Lagi-lagi Laya memutar lagu k-pop kesayangannya. Lagu inilah yang menjadi salah satu lagu pengantarnya menuju studio teater yang disulap menjadi tempat untuk pameran lukis itu.

"Cause yo so beautiful to me ... gyeolguke urin chinguro ...."

Hei!!

"Aiyaya niga geujeo kkumiramyeon ...."

Oke, moodnya sudah baik-baik saja. Pun hatinya yang sedang gundah gulana sudah berangsur-angsur membaik.

Laya bersenandung riang. 

Dia sedikit melupakan— sejenak— masalah di hidupnya yang masih berputar-putar disitu-situ saja.

Uang 350 juta itu belum didapatkannya karena Jarvis sedang berada di luar negeri untuk urusan bisnis. 

Ada kok berita keberangkatannya keluar negeri. 

Malah jadi, trending topik di kalangan para wanita-wanita lajang yang genitnya minta ampun. Mereka bukan membicarakan perjalanan bisnis Jarvis, tapi membicarakan visual Jarvis yang katanya memiliki ketampanan yang tidak nyata.

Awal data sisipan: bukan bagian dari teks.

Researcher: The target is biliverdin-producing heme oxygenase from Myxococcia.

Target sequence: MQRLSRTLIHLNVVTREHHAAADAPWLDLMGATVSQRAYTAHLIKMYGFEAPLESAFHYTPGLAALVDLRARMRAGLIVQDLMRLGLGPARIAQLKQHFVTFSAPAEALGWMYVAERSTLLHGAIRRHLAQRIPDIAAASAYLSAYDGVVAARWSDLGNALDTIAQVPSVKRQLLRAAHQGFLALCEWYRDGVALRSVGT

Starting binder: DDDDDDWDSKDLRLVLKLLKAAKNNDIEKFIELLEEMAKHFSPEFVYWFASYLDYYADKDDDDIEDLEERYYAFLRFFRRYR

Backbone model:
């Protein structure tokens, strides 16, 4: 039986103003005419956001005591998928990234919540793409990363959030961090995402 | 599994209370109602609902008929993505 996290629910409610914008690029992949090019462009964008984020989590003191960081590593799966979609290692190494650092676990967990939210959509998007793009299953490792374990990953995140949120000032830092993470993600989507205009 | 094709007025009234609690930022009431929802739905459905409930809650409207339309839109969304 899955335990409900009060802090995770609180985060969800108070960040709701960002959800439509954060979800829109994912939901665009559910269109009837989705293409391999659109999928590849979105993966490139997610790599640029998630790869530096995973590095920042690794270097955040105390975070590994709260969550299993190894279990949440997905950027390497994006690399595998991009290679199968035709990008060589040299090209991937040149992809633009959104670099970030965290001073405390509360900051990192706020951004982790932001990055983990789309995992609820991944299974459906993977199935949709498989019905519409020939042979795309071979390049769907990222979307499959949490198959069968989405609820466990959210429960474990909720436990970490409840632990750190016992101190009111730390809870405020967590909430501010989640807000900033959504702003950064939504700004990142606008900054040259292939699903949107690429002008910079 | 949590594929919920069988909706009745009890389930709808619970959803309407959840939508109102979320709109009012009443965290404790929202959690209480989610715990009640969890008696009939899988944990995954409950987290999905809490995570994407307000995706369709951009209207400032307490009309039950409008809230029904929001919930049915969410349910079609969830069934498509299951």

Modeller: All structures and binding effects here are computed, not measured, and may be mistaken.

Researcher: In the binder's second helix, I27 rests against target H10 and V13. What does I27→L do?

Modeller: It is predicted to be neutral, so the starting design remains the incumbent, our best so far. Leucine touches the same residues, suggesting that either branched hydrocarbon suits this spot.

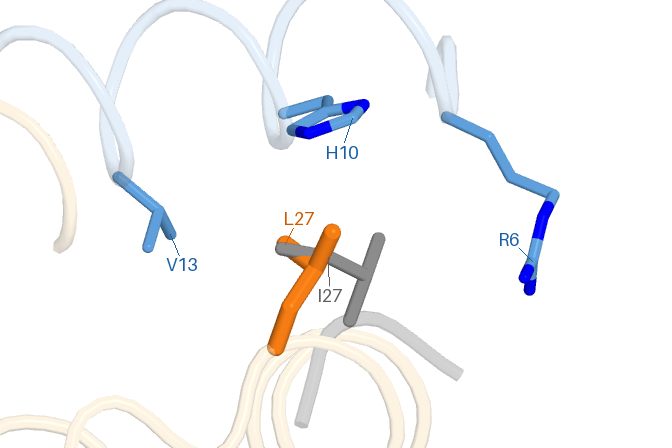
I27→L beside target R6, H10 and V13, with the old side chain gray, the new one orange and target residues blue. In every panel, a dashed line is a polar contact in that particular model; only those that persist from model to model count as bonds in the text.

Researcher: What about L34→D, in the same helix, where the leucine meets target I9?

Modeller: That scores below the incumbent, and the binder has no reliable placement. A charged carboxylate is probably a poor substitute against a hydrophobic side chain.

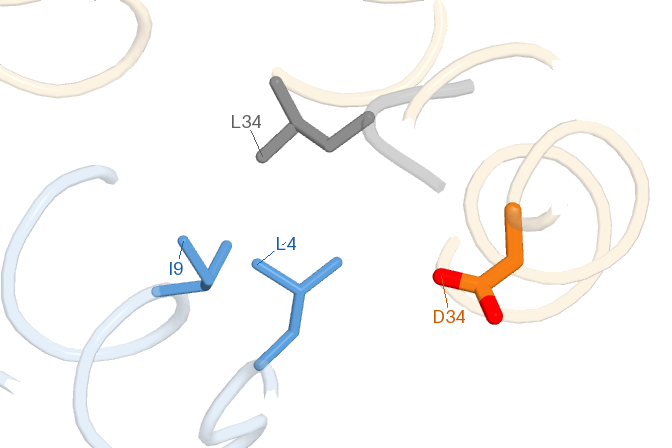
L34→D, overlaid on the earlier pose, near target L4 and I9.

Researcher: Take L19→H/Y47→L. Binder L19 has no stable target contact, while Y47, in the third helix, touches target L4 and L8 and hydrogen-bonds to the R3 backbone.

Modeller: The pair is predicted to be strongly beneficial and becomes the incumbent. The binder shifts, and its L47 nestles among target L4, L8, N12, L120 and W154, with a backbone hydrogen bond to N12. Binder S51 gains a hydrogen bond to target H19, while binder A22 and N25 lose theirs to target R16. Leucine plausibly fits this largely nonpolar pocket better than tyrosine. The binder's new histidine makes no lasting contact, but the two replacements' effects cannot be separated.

Hoek! Mereka belum tahu saja sifat Jarvis yang sangat-sangat menyebalkan itu. Bisa-bisanya cewek-cewek itu memuji Jarvis secara berlebihan seperti itu.

Tapi perjalanan bisnis Jarvis yang tidak tahu kapan kembalinya itu, sama saja dengan menunda operasinya Vihan.

Ini sudah satu minggu berlalu sejak terakhir pertemuan pertama mereka, tapi Jarvis belum juga kembali— padahal Laya sudah memiliki penawaran yang sangat-sangat bermanfaat untuk bossnya itu.

Tidak akan rugi, pokoknya. 

Selama satu minggu ini— Laya punya banyak waktu untuk memikirkan baik-baik penawaran yang akan ia tawarkan pada Jarvis, dan untuk penawaran itu ia benar-benar harus membuang jauh-jauh harga dirinya yang selama ini ia pertahankan dengan susah payah.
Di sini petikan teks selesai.